Movies: A dilettante's delight: Jacksonville, FL, silent movie capital












       The upcoming Academy Awards remind me that movies are a true dilettante's delight. Where else is there such variety as in the movies.  I've been a fan since elementary school when my family went to the drive-in theater several times every week.  Then television came along.  As an adult, I discovered that Jacksonville, FL my home residence was once a popular and exciting movie filming locale.  Conservative Jacksonville, FL a movie capital? Jacksonville producing more films than Los Angeles? Not possible, you say, but this was the case during the silent film era.

         By 1916, movie making was Jacksonville's most important business. Between 1901 and 1921, more than 300 feature films were shot in and around the area. The very first Technicolor feature film,"The Gulf Between," was made in Jacksonville.

      The Kalem Studio, looking for a place to film away from the wintry blasts of New York, was the first to arrive about 1908, and by 1914 had built the world's largest outdoor stage and a glass-roofed studio with a $20,000 lighting system. The studio's, "A Florida Feud," made in 1909 in Jacksonville was the first film shot in Florida. Kalem's films were very popular at the box office. After these successes, many other studios arrived in Jacksonville, among those named are the Edison Company, King Bee Film Company, Vim Comedy Company, Lubin Studios.                                                                                                                                             

       The actress/script writer/ producer/critic, Gene Gauntier, who worked for Kalem Studios, has left wonderful descriptions of early filmmaking in Jacksonville in her autobiography, "Blazing the Trail: The Autobiography of Gene Gauntier" as they appeared in serialized versions in 1928-1929, Woman's Home Companion

        Jacksonville and Florida history buffs as well as film buffs will greatly enjoy her accounts.      The cast and crew of Kalem were housed in the Roseland, a big hotel on the St. John's River in Fairfield about fifteen minutes by trolley from Jacksonville. Rooms were also rented at the same time to the casts of variety acts playing at the Ostrich Farm, a block away on Talleyrand Avenue.


      Most of the filming was done directly across the St. John's River from Fairfield at Strawberry Creek. The crew reached it by row boat. She describes the Jacksonville area as a "moving-picture paradise":


"There were wonderful stretches of sand at Pablo and Manhattan Beach, facing the open sea, uninhabited and desolate, with their scrubby palmettos, which served as setting for many desert island scenes. There were fishing villages, primitive as even a picture company could wish, quaint old-time Florida houses with their 'galleries' of white Colonial columns, orange and grapefruit groves, pear and peach orchards which gave forth lovely scents when in full bloom; formal gardens and Spanish patios; the gorgeous Ponce de Leon hotel and gardens, and the picturesque old fort in St. Augustine."

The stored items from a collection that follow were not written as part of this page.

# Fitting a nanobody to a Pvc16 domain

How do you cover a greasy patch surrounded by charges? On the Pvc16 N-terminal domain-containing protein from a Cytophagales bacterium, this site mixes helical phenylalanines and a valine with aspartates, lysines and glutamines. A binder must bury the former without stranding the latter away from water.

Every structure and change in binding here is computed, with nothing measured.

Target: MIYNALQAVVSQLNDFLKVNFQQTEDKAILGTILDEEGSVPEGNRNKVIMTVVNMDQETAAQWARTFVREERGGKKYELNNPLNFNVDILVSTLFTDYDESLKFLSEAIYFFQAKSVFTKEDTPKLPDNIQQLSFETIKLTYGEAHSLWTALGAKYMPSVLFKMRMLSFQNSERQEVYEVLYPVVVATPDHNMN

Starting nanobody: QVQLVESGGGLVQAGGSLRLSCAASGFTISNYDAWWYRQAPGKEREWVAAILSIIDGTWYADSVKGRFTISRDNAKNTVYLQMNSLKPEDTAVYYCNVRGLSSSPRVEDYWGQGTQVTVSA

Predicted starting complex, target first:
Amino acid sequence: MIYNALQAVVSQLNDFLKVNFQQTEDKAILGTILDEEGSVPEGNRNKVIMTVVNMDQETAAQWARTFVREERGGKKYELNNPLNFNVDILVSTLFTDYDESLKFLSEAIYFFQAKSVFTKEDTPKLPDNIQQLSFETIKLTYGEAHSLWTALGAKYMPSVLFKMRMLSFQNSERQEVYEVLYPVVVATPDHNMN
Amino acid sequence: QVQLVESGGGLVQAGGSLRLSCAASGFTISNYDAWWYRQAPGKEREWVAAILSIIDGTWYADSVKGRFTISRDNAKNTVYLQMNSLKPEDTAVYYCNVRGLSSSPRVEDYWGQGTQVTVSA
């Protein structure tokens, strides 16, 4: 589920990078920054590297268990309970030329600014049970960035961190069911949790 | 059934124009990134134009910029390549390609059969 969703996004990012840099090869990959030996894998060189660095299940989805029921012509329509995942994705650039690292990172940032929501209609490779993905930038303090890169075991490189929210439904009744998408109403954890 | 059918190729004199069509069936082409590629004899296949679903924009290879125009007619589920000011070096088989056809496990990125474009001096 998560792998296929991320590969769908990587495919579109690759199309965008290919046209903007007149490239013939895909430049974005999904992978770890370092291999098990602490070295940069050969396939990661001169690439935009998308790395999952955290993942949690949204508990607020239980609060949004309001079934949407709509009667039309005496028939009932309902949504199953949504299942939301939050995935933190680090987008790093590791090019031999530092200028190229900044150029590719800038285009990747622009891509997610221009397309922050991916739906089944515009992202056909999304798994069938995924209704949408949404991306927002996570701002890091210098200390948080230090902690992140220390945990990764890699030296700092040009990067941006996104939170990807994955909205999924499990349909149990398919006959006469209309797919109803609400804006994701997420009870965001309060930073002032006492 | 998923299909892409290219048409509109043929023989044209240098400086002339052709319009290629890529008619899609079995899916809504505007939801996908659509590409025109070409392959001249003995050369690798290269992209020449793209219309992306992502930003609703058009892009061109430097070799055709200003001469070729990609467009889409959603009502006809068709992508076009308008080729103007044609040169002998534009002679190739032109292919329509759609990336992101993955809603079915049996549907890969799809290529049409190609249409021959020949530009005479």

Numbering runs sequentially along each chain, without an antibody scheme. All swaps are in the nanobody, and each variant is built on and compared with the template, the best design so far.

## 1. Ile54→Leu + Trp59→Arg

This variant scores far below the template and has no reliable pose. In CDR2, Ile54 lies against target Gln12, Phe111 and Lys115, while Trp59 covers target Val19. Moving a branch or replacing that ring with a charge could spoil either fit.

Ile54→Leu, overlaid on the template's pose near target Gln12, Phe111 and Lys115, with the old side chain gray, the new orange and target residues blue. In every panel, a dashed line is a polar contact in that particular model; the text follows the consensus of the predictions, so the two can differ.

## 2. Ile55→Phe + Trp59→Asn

      She describes life at the Roseland and in Jacksonville as exciting and lively.
What happened to the movie industry in Jacksonville? Many factors caused its demise. The local citizens did not approve of the free lifestyle of the movie people and the fact that they filmed on Sunday. Some of the movie companies were fly-by-night leaving stacks of unpaid bills when they hastily departed. Politics changed and those supporting the studios were not re-elected. Then World War I slowed the production of raw film to a trickle, and the influenza epidemic of 1918 closed theaters. When the dust cleared, the movie industry had moved to Hollywood.


      The movie industry, however, has not entirely forgotten Jacksonville. Jacksonville has recently provided the background for many feature films and television shows. All those wonderful locales described by Gauntier are still excellent for filming. The City of Jacksonville Film and Television Office gives all the current information about making films in Jacksonville and Jacksonville film history.



     The Museum of Florida History in Tallahassee has movies in Florida memorabilia: props, posters, lobby cards, advertising.